WHAT NEEDS TO BE DONE
Show every line below where "domain" can be found.

DATA UNDER STUDY

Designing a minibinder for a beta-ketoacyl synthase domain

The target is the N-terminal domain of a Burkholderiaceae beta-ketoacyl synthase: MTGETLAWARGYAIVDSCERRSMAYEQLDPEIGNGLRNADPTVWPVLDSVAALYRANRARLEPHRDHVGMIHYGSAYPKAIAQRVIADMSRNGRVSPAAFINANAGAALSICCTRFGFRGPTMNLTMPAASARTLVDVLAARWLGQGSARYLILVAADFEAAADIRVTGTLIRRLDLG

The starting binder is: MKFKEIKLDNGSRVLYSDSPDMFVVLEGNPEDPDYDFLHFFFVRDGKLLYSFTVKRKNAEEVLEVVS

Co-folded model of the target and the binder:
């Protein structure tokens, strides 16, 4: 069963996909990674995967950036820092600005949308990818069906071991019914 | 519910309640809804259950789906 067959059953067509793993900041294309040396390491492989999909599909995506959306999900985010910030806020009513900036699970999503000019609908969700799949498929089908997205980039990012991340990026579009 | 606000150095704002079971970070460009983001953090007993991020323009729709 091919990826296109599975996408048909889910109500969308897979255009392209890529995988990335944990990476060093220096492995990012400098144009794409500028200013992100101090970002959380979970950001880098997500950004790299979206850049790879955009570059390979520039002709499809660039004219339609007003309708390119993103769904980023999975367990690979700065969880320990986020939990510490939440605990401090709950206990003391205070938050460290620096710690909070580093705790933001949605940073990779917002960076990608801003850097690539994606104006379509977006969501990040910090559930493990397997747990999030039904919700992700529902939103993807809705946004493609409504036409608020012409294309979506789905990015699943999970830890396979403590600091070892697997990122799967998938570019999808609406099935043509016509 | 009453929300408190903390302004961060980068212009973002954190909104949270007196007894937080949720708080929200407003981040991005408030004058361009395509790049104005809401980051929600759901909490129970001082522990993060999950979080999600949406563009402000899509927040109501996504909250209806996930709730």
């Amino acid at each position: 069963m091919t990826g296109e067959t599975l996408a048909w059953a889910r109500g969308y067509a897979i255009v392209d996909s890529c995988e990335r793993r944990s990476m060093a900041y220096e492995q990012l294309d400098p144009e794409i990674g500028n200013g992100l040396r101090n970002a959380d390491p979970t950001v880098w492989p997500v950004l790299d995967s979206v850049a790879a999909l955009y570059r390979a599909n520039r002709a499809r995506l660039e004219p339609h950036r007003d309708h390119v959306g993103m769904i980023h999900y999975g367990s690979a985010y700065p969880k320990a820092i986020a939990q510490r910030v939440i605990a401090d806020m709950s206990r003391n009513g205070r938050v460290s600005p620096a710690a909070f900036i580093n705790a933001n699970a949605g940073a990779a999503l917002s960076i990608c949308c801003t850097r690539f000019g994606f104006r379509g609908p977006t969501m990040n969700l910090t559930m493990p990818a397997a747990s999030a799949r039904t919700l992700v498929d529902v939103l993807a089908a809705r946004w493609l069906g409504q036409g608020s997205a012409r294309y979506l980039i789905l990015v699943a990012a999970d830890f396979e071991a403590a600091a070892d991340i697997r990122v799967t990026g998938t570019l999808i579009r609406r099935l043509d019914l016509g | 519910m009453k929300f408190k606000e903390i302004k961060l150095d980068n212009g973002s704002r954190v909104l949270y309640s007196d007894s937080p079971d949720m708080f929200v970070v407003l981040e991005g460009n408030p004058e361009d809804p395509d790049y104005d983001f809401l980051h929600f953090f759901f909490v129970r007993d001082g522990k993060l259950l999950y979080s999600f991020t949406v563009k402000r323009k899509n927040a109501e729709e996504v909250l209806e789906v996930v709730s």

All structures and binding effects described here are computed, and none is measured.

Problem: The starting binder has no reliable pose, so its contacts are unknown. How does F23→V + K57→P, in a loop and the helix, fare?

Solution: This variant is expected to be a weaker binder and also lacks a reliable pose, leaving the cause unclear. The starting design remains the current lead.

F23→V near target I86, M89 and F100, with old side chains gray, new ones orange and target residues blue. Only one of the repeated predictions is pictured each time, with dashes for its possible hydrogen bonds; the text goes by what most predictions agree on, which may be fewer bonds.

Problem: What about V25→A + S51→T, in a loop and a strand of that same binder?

EXERCISE ANSWER
Designing a minibinder for a beta-ketoacyl synthase domain
The target is the N-terminal domain of a Burkholderiaceae beta-ketoacyl synthase: MTGETLAWARGYAIVDSCERRSMAYEQLDPEIGNGLRNADPTVWPVLDSVAALYRANRARLEPHRDHVGMIHYGSAYPKAIAQRVIADMSRNGRVSPAAFINANAGAALSICCTRFGFRGPTMNLTMPAASARTLVDVLAARWLGQGSARYLILVAADFEAAADIRVTGTLIRRLDLG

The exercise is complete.